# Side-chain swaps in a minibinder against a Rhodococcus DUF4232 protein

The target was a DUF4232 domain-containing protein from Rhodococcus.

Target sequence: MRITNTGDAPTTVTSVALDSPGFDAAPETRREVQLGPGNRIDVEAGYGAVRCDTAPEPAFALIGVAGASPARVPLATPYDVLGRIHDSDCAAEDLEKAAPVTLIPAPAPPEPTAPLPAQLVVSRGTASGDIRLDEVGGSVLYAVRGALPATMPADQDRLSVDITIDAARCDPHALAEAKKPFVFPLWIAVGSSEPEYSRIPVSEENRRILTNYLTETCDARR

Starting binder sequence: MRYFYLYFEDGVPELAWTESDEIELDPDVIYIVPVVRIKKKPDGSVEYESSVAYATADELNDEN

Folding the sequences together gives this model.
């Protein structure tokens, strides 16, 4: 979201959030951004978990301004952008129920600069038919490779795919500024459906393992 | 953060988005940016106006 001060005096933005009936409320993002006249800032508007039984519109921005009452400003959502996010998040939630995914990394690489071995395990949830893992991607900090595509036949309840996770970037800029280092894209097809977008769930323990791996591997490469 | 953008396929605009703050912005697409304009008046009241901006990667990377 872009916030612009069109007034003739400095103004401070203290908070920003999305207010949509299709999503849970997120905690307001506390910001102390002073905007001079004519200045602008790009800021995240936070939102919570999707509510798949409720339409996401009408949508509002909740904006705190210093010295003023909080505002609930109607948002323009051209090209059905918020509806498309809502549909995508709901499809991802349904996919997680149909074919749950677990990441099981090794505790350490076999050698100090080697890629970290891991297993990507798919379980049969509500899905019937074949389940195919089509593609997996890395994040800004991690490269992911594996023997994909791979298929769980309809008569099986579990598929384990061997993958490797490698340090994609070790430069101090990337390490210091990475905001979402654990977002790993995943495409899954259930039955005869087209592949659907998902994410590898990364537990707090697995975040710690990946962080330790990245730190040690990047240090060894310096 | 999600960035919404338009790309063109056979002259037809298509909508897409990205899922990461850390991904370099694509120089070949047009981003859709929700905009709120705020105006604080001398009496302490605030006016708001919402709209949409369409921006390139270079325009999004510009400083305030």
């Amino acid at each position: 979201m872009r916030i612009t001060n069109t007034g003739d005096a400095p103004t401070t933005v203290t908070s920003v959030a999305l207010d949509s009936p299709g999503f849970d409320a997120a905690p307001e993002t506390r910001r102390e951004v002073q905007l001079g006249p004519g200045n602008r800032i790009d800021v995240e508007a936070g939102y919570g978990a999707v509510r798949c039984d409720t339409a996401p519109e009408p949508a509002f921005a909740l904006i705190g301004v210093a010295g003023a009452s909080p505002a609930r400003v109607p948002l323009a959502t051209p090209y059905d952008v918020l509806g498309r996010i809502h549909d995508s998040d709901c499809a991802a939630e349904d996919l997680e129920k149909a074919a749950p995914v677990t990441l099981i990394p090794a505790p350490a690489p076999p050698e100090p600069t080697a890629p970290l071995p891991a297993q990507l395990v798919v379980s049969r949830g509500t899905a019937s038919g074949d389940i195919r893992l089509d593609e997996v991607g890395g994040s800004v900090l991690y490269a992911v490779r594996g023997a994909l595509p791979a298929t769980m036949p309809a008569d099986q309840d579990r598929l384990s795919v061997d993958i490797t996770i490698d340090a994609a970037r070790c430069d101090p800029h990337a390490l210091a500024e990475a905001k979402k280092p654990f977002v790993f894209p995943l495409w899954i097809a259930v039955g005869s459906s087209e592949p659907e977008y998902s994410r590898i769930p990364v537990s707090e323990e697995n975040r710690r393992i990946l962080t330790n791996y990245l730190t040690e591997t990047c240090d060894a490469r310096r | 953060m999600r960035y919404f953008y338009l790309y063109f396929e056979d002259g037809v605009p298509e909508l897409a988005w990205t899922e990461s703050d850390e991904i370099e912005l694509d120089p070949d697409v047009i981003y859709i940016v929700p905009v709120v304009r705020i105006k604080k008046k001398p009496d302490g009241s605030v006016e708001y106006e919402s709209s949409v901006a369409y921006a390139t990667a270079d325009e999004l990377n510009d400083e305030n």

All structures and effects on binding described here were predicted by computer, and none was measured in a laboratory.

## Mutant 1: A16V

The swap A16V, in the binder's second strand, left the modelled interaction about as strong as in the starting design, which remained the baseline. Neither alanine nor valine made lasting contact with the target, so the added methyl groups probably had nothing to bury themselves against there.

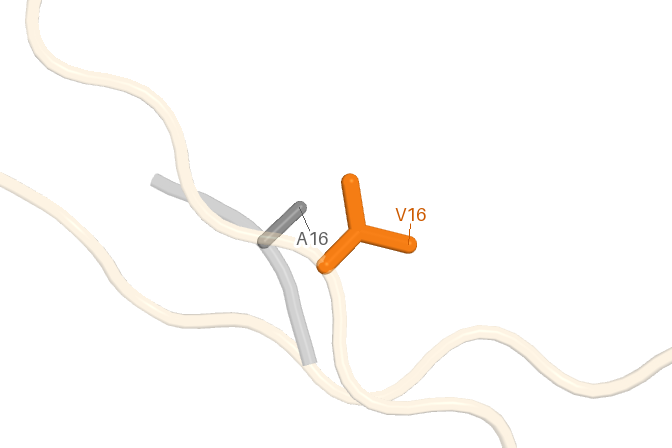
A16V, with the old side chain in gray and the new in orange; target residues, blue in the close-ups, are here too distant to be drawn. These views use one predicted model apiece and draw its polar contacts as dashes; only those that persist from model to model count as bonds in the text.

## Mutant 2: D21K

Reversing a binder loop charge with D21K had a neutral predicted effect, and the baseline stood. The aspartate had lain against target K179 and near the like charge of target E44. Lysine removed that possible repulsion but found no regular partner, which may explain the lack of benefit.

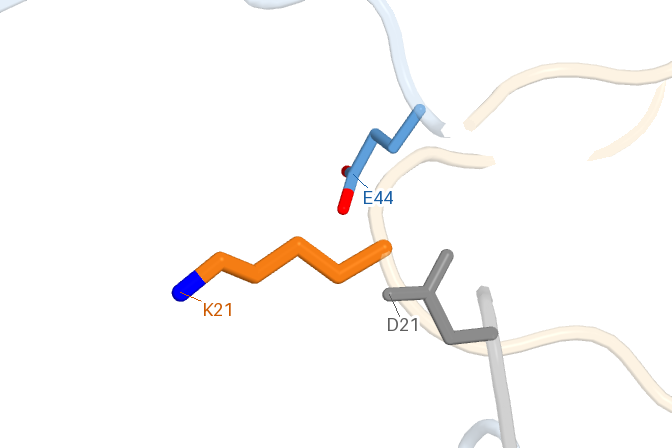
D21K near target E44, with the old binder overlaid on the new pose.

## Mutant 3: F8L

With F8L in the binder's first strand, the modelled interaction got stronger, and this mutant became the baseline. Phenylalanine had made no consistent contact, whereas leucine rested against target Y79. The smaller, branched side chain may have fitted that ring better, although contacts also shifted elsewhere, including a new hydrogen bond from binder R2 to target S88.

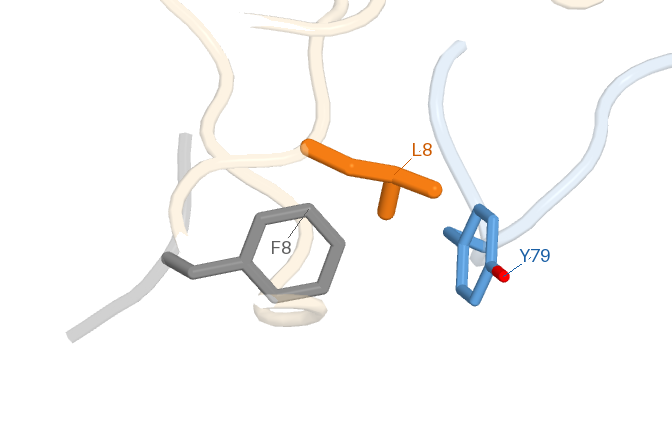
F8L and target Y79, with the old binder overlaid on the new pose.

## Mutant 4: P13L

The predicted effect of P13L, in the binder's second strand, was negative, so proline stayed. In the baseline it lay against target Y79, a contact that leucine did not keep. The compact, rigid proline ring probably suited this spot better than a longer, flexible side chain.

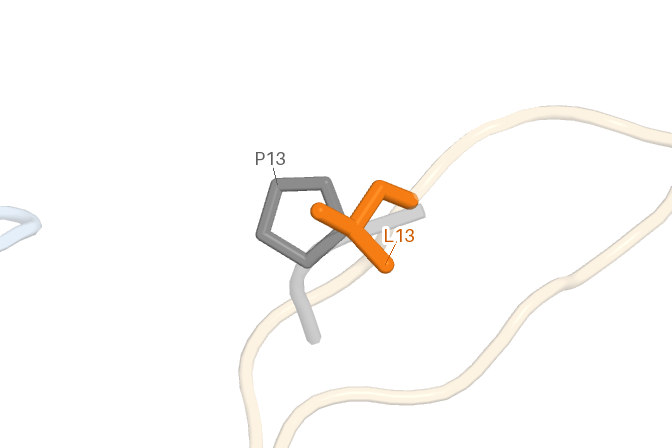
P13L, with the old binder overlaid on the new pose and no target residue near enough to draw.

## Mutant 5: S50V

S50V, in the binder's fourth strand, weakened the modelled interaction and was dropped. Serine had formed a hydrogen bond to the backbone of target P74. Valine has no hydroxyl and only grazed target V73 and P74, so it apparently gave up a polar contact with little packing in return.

* * *

▶ **To do**
Which of the lines in the data hold the string "predicted"? Report each of them by copying it.

▶ **Your solution**
All structures and effects on binding described here were predicted by computer, and none was measured in a laboratory.
A16V, with the old side chain in gray and the new in orange; target residues, blue in the close-ups, are here too distant to be drawn. These views use one predicted model apiece and draw its polar contacts as dashes; only those that persist from model to model count as bonds in the text.
Reversing a binder loop charge with D21K had a neutral predicted effect, and the baseline stood. The aspartate had lain against target K179 and near the like charge of target E44. Lysine removed that possible repulsion but found no regular partner, which may explain the lack of benefit.
The predicted effect of P13L, in the binder's second strand, was negative, so proline stayed. In the baseline it lay against target Y79, a contact that leucine did not keep. The compact, rigid proline ring probably suited this spot better than a longer, flexible side chain.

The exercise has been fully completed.